The Deficit Boogie Men, Medicare and Social Security are once again knocking at the door. The Social Security Trustees just released their annual report. They say social security will run out of money by 2036. This is one year earlier than projected last year. Why the sudden shocking news? Seems the fund projected revenues greater than actual because gee, people have less income than originally thought.
The above chart summarizes the run out dates for social security (OASI), disability insurance (DI) and Medicare (HI). When the line hits zero, the fund is out of money. From the report:
Social Security expenditures exceeded the program’s non-interest income in 2010 for the first time since 1983. The $49 billion deficit last year (excluding interest income) and $46 billion projected deficit in 2011 are in large part due to the weakened economy and to downward income adjustments that correct for excess payroll tax revenue credited to the trust funds in earlier years. This deficit is expected to shrink to about $20 billion for years 2012-2014 as the economy strengthens. After 2014, cash deficits are expected to grow rapidly as the number of beneficiaries continues to grow at a substantially faster rate than the number of covered workers. Through 2022, the annual cash deficits will be made up by redeeming trust fund assets from the General Fund of the Treasury. Because these redemptions will be less than interest earnings, trust fund balances will continue to grow. After 2022, trust fund assets will be redeemed in amounts that exceed interest earnings until trust fund reserves are exhausted in 2036, one year earlier than was projected last year. Thereafter, tax income would be sufficient to pay only about three-quarters of scheduled benefits through 2085.

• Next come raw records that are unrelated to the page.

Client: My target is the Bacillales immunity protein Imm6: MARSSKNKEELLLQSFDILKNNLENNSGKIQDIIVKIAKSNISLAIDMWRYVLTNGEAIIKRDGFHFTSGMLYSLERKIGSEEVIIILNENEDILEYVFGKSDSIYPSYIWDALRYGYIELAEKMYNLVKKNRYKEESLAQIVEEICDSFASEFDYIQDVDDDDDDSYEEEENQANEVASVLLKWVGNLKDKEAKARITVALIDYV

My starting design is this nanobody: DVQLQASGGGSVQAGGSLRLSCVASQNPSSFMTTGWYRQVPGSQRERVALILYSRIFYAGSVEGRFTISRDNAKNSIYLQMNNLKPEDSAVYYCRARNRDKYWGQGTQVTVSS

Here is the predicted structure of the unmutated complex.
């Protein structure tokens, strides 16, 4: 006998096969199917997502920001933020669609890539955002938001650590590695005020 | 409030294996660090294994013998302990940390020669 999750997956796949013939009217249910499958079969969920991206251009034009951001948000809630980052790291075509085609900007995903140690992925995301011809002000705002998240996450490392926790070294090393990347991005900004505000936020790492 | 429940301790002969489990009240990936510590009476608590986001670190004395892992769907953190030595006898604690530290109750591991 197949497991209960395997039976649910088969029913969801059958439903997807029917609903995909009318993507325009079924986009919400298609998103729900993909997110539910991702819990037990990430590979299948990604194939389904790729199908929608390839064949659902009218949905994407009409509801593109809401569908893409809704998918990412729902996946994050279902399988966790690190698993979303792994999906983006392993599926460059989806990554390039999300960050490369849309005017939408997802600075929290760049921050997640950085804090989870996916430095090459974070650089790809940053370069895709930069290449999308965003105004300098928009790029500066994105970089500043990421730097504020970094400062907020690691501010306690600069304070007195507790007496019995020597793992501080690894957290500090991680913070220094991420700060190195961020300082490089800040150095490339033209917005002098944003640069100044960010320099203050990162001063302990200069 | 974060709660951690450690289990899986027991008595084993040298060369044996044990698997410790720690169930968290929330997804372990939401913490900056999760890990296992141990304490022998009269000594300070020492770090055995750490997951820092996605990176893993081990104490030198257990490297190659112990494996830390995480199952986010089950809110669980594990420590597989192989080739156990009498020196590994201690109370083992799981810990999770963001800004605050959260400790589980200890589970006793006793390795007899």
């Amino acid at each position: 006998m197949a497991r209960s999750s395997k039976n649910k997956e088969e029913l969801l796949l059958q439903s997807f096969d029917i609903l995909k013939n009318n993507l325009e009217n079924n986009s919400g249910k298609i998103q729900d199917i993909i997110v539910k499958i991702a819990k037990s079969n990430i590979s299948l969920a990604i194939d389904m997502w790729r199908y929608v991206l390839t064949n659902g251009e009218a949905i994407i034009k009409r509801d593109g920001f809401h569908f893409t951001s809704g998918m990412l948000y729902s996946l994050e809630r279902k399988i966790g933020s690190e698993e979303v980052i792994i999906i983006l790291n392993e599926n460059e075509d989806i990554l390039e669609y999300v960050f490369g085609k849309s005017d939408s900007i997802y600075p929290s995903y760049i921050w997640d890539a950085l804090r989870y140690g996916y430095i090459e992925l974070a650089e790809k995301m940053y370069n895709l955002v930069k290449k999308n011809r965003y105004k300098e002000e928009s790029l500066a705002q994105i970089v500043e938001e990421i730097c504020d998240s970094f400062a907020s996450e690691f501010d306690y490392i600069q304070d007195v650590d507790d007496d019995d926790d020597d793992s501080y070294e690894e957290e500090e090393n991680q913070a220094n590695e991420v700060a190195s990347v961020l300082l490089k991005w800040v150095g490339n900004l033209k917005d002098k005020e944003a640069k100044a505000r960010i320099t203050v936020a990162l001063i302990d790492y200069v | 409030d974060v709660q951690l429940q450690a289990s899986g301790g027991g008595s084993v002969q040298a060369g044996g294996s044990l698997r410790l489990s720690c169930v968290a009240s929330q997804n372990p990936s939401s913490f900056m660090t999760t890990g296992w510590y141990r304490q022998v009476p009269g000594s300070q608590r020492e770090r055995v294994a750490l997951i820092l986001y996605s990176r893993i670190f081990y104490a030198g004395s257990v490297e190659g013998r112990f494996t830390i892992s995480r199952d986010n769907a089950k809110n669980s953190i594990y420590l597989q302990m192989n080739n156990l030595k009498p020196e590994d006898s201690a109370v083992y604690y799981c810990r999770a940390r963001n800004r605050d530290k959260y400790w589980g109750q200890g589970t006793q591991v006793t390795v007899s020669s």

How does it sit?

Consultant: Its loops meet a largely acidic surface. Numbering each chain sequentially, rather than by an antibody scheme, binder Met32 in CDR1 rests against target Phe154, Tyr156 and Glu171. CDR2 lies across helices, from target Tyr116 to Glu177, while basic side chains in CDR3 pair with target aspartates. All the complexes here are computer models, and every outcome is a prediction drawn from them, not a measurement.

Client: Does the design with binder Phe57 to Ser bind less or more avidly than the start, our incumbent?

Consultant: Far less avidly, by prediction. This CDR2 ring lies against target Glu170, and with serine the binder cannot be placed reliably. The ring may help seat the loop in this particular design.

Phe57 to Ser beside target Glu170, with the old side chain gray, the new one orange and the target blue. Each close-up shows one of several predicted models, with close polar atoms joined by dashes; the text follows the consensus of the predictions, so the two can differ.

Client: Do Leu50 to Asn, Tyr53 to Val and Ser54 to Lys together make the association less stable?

Disability insurance is in a poor state. Those funds are expected to run dry by 2018. Medicare is now projected to run out of funds by 2024, now 5 years earlier than reported in the last trustee annual review.
To be fully funded, the report gives the needed percentages of income, or pay roll taxes. Don't worry, the taxes for social security and medicare aren't going up, these are just what it would take to make the funds solvent. Currently the tax rates for social security are 4.2% and medicare is 1.45%, just like what you see on your pay stub.
Because the primary source of income for OASDI and HI is the payroll tax, it is customary to compare the programs’ non-interest income and costs expressed as percentages of taxable payroll, the “income rate” and “cost rate” shown in Chart B. Both the OASDI and HI annual cost rates increase over the long run from their 2010 levels (13.40 and 3.76 percent). Projected Social Security costs grow to 17.01 percent of taxable payroll by 2035, decline to 16.69 percent in 2050, and then rise gradually thereafter, reaching 17.56 percent in 2085. Medicare HI costs rise to 5.11 percent of taxable payroll in 2049 and level off thereafter under the intermediate assumptions employed in this report, with an ultimate cost rate of 4.90 in 2085.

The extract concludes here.